Jacob, who somewhere along the way had managed to attain an excellent education and was still, underneath his beautiful form and passionate religious ideas, one of those very smart, learned men I had come to admire and curate in college, was going to lend me a book by the philosopher Peter van Inwagen. We had tacitly agreed to stop talking about religion and focus on the shared intellectual ground between us. He had always wanted to be a great American novelist, and he admired my success and my ambitions as a writer. And of course he wanted to send me this novel he had written about racism in the Deep South.
He gave me the van Inwagen book, and we talked about philosophy because it was a safe topic we had in common. But when I started to share with him the startling and ecstatic discoveries I had made when I first began reading feminist philosophy at Sarah Lawrence, he gave me a blank, contemptuous face.
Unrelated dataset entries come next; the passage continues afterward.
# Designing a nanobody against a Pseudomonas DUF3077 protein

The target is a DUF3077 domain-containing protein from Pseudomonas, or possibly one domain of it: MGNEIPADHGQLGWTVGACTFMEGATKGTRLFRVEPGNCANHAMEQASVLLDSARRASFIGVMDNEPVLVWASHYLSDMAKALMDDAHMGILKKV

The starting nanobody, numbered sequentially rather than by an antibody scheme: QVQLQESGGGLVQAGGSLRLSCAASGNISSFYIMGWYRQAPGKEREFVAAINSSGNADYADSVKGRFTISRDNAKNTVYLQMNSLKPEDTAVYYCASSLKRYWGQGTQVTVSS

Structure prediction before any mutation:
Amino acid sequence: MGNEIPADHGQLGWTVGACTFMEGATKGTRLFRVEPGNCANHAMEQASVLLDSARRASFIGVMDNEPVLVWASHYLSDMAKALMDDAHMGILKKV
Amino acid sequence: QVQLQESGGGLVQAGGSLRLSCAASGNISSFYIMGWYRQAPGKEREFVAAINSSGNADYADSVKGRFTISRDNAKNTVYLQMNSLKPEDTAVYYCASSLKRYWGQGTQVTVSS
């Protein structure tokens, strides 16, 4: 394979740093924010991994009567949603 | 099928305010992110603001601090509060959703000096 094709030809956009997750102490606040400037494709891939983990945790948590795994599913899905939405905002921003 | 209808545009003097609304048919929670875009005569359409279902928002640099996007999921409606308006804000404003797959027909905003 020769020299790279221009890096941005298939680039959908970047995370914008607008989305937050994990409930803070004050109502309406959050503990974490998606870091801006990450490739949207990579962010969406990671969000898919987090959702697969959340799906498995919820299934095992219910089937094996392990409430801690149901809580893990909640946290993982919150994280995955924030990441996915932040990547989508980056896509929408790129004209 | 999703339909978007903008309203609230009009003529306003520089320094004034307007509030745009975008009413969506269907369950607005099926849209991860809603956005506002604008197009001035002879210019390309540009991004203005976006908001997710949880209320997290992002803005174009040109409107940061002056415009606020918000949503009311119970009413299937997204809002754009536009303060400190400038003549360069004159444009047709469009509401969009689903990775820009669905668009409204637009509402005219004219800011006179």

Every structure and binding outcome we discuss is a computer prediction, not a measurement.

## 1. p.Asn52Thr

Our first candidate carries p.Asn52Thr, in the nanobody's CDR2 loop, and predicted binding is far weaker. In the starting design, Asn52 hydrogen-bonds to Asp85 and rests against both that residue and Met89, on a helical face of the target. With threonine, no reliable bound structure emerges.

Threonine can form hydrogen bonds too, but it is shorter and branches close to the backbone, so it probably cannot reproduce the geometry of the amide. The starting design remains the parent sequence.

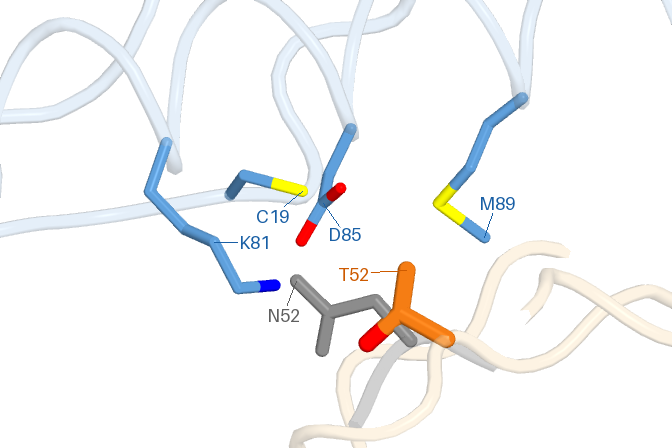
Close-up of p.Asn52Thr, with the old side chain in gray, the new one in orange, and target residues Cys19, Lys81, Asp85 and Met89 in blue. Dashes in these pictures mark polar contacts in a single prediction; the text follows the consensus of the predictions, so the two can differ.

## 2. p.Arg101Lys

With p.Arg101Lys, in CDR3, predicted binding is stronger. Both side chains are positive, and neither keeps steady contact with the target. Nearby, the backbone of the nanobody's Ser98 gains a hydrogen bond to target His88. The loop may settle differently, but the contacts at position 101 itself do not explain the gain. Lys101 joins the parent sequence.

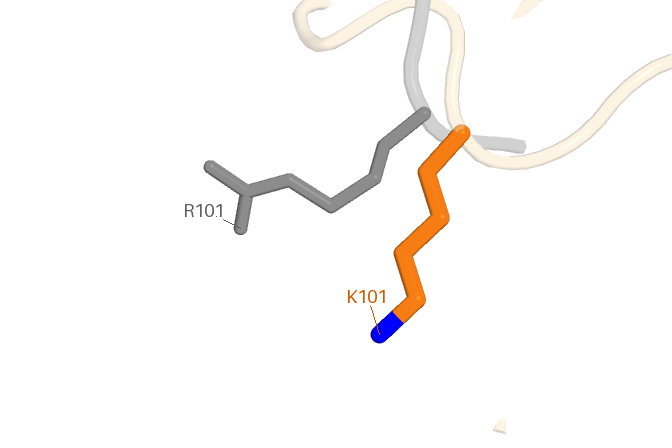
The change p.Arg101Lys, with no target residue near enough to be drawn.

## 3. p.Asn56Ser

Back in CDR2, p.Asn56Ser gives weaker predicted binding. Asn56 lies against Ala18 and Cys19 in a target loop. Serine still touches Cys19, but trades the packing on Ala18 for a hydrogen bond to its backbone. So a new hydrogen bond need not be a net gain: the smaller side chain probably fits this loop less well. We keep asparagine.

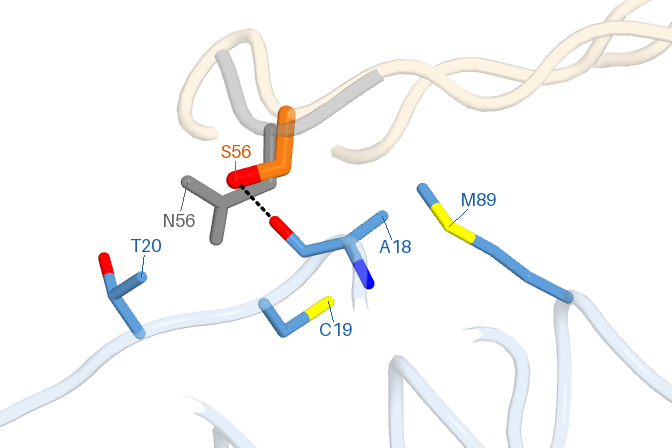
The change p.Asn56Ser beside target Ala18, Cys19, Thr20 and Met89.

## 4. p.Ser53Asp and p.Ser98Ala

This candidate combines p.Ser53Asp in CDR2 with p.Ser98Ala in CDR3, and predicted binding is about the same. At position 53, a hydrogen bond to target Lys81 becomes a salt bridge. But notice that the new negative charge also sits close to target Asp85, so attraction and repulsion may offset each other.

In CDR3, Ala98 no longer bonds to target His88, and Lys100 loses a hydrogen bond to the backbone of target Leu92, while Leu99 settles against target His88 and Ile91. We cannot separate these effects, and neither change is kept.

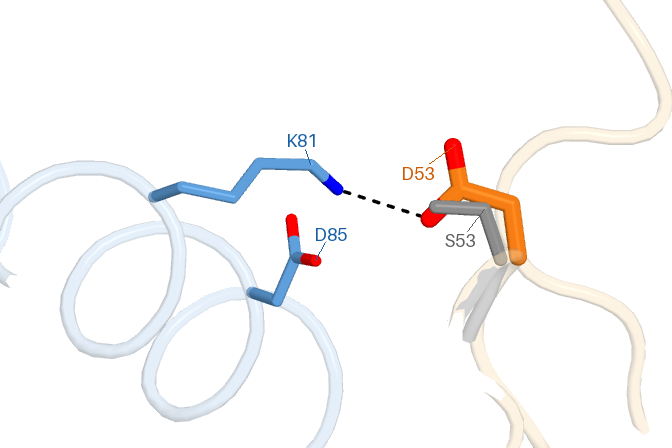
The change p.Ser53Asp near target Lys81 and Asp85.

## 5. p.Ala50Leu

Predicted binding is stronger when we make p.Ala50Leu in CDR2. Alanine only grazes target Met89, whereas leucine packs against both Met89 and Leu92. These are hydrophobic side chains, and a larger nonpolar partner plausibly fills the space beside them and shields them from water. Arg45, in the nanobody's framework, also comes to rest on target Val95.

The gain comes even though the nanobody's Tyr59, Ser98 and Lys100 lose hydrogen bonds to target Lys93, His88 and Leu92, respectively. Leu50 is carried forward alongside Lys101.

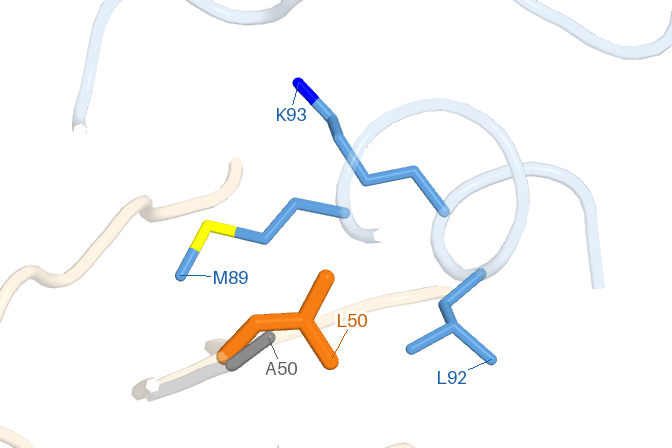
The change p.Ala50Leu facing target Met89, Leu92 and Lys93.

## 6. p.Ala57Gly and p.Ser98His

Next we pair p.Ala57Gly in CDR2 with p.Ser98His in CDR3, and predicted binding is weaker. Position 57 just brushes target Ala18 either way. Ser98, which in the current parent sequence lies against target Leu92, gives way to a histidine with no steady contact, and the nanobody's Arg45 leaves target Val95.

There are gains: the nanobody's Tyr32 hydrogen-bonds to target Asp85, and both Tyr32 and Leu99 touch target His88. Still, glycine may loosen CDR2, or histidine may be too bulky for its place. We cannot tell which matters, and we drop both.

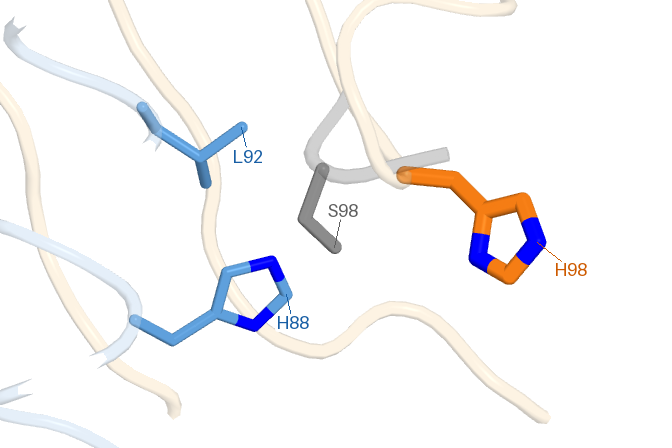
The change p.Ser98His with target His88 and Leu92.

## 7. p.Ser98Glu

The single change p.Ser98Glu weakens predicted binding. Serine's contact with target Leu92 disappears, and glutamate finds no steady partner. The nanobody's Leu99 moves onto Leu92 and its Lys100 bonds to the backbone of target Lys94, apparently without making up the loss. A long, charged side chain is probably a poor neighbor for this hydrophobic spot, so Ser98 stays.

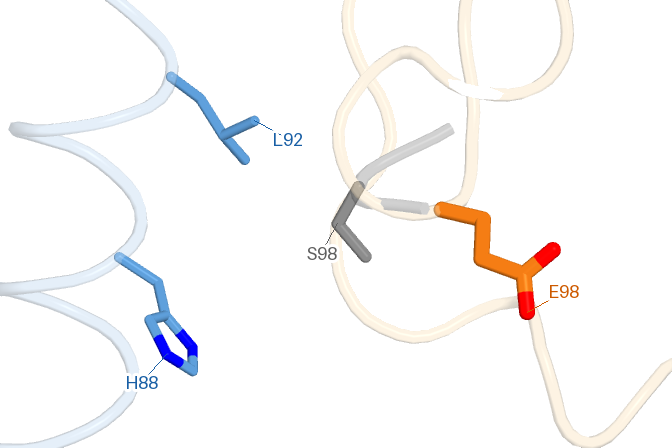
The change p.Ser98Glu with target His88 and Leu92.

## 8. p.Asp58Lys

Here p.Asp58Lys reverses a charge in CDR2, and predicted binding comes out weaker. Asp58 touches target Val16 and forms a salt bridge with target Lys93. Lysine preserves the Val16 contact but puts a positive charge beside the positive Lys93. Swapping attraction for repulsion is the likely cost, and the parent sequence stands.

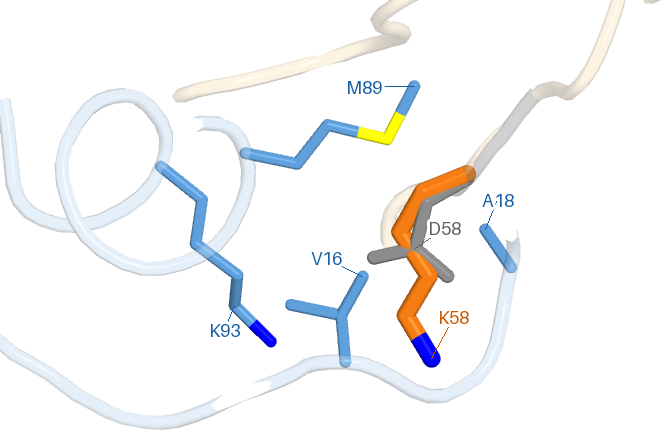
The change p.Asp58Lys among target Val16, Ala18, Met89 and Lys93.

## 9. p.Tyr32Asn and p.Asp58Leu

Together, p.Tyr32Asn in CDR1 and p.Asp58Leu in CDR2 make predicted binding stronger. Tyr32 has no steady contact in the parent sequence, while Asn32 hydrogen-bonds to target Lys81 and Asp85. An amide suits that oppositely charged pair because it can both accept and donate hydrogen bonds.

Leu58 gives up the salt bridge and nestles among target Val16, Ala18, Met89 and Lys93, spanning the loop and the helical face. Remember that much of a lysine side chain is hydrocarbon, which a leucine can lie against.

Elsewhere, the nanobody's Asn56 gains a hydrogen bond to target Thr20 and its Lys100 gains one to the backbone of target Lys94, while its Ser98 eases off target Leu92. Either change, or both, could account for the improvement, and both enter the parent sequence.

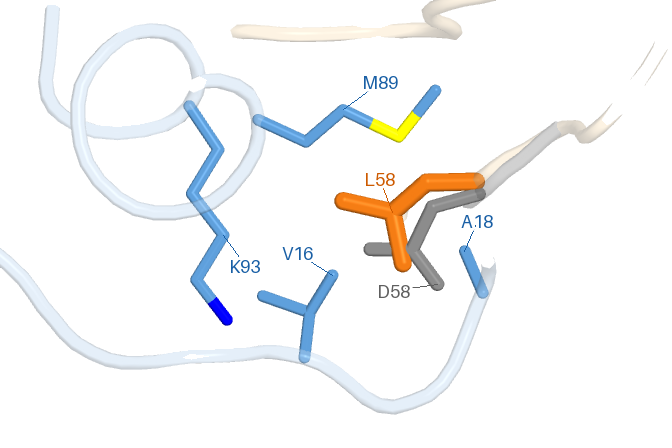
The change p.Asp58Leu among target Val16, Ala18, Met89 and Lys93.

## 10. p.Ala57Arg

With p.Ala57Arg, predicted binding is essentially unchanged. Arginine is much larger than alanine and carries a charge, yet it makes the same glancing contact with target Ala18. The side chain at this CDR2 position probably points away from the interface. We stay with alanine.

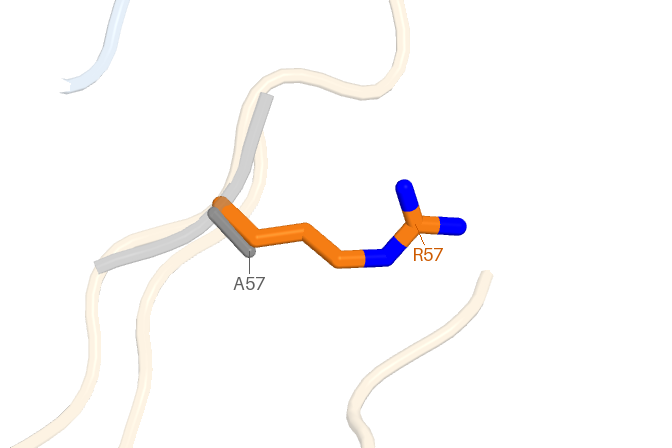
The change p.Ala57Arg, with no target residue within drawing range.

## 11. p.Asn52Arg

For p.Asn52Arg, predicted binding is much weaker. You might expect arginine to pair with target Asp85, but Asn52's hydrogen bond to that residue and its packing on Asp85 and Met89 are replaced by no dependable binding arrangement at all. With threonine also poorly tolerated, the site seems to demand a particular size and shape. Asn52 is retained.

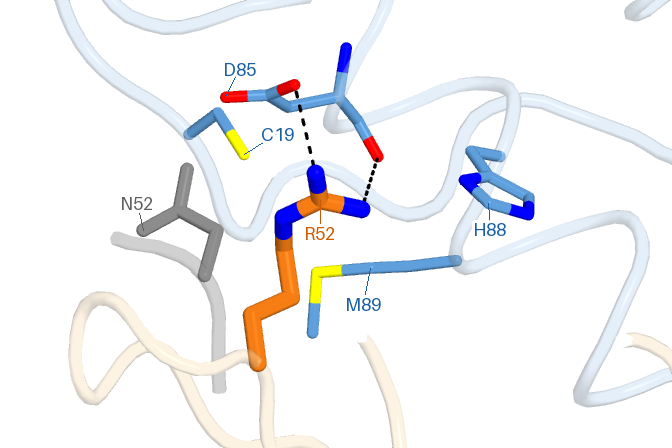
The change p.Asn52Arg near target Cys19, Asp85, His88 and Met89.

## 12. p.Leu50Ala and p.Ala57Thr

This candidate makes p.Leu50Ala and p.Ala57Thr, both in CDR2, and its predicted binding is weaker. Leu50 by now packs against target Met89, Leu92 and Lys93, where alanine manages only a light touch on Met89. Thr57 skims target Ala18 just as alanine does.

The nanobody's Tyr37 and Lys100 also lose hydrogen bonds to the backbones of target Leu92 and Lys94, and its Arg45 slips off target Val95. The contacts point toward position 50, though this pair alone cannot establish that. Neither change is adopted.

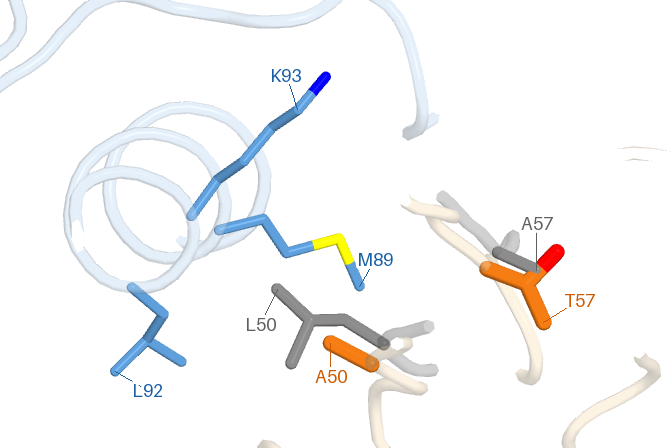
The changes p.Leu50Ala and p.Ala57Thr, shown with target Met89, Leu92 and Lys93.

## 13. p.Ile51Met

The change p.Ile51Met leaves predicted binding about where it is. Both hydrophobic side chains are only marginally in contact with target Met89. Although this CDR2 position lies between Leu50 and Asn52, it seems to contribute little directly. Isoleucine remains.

“I read all that,” he said, waving his hand dismissively. “I think it’s bullshit.”
“Feminism is bullshit?”
“Yes, I think women are better off in traditional roles.”
“You mean to tell me you got two degrees, you read everything
there is to be read about this topic, and you still think it has nothing valid to contribute to the philosophical conversation?”
“Exactly.”
The revelation disturbed me for days, so much so that I called an old college professor to tell him the story. “How is it possible to be exposed to all that knowledge and still cling to misogynist ideas?” I had always believed that education was the cure for ignorance. But my professor gently reminded me about Quine’s theory of the web of belief, explaining that Quine was the first philosopher to challenge the idea that belief systems were build like pyramids. A pyramid, Nathan said, would topple if sufficiently disrupted, but a web could adjust its margins without sustaining damage to its core. It was Quine who postulated that people could be exposed to ideas that challenged their web and simply adjust the web’s margins to go on believing in the same way. In the end, no matter how well informed we are, we choose what to believe.
Despite the dead end we seemed to have hit during our heated discussion, Jacob’s manuscript arrived a few days later, wrapped in a brown cardboard file. It was very long, close to eight hundred double-sided pages. I sat down to read it out of curiosity. I counted seven violent rape scenes, most of them perpetrated by rich white men against black teenage girls. I wondered if that had been the old Colt, a man who thought that an appropriate literary tool for the critique of systemic racism was the clichéd victimization of the underdog and the vilification of the elite. Perhaps he hadn’t really started out any different from who he was now. A new name, yes,
but not a new persona. By reading his manuscript, I had gotten to meet him, and I couldn’t help thinking that his conversion had proved a marginal improvement. It had brought him to New York. It had made him a little bit more cosmopolitan and a little less arrogant. Maybe that’s what he had been going for all along, the discipline, because he sensed his need for it. Did he see himself as one of those rapists, with uncontrollable lust governing his every move, his white maleness inherent proof that he needed to chain a sexuality that he could only view as dangerous?
We stayed Facebook friends, without talking again, until my memoir,
Unorthodox
, was released to a great storm of controversy and shock and anger, at which point he may have unfriended me, although I didn’t realize this until a few months later, when I checked out of curiosity.